- Kootenay Bay Location of Kootenay Bay in British Columbia
- Coordinates: 49°40′59″N 116°52′03″W﻿ / ﻿49.68306°N 116.86750°W
- Country: Canada
- Province: British Columbia
- Region: West Kootenay
- Regional district: Central Kootenay
- Elevation: 556 m (1,824 ft)
- Time zone: UTC-07:00 (MST)
- Postal code: V0B 1X0
- Area codes: 250, 778, 236, & 672
- Highways: Highway 3A

= Kootenay Bay =

Kootenay Bay is an unincorporated community on the east shore of Kootenay Lake in the West Kootenay region of southeastern British Columbia. The ferry terminal and former steamboat landing, on BC Highway 3A, is by road about 81 km north of Creston and 4.5 km west of Crawford Bay.

==Name origin==
Formerly called Lynchville, John Lynch built a house on the lakeshore in the early 1900s. When fire destroyed the property, Lynch left, and the bay and shore location became Kootenay Bay. However, the name change did not become official until 1908. An 1897 reference to the Pilot Bay Smelting company's plant at Kootenay Bay appears a misprint. During this era, the landing was a flag stop for sternwheelers.

==Early community==
A good Crawford Bay–Kootenay Bay trail was constructed in 1908, improving the steep trail over the ridge separating the two places. The ridge trail upgraded to a wagon road in 1912.
Arriving that year, the Fraser family became significant landowners, starting the first commercial and agricultural development in the 1920s.
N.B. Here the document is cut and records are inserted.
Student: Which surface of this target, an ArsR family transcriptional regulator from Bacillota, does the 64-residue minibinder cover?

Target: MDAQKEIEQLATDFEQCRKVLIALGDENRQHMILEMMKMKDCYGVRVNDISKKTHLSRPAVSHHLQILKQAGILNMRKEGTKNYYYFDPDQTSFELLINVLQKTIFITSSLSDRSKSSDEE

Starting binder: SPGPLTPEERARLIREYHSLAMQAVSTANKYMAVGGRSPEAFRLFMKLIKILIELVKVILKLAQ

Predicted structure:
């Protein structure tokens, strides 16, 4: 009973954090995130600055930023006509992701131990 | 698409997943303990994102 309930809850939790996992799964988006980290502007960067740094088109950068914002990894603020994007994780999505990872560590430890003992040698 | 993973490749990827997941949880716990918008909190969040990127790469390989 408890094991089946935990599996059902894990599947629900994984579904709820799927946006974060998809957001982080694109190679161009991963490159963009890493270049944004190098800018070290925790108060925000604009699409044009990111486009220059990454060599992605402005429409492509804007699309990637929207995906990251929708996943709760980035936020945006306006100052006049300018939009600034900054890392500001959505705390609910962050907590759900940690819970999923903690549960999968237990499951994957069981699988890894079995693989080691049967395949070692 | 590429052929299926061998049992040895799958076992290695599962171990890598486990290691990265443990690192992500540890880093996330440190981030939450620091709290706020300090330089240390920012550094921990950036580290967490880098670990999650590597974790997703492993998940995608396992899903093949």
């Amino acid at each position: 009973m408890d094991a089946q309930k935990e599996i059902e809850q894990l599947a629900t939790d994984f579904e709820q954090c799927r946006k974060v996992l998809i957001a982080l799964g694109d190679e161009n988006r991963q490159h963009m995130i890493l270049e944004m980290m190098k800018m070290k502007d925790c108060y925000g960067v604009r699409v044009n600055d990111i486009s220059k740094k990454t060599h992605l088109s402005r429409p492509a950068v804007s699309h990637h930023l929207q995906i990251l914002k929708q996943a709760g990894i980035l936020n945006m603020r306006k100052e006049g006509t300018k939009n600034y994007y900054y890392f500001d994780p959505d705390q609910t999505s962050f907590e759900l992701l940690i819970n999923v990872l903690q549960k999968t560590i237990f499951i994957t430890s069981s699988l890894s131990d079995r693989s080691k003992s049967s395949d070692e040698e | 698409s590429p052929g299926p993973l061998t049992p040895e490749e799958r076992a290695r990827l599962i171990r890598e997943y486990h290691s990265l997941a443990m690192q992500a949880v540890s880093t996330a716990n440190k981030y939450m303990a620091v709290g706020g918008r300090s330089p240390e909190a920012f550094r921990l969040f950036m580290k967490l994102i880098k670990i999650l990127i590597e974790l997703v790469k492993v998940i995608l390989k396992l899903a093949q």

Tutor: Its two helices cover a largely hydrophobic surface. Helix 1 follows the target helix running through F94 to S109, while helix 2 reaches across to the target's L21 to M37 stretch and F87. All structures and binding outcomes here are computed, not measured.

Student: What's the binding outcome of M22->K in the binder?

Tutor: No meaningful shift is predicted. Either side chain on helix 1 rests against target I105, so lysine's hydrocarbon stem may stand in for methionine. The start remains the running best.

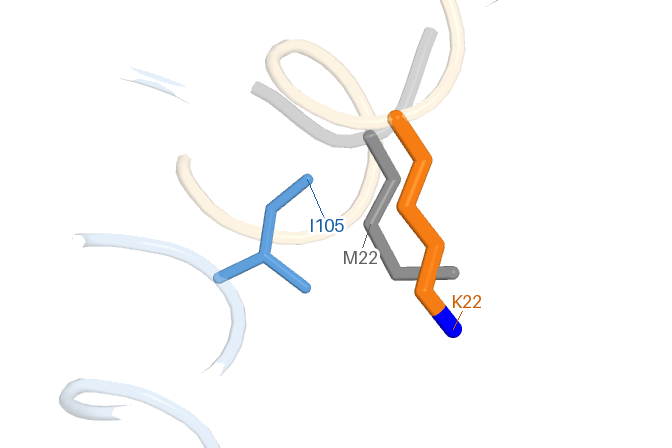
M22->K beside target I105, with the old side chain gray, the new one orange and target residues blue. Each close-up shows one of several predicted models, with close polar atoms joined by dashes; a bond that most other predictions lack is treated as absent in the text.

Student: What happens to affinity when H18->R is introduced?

The population of about 25 permanent residents at the time were largely ranchers and fruit growers.

In 1947, the eastern terminal for the British Columbia Ministry of Transportation and Infrastructure Kootenay Lake Ferry relocated from Gray Creek. The next year, the K'niksu Lodge was built, but this two-storey log building burned to the ground in 1962.

==Later community==
With a population of about 100, the location is a base for hiking trails to nearby Pilot Bay Lighthouse (1907) and Pilot Bay Provincial Park. A small motel/cabin/restaurant complex caters to visitors.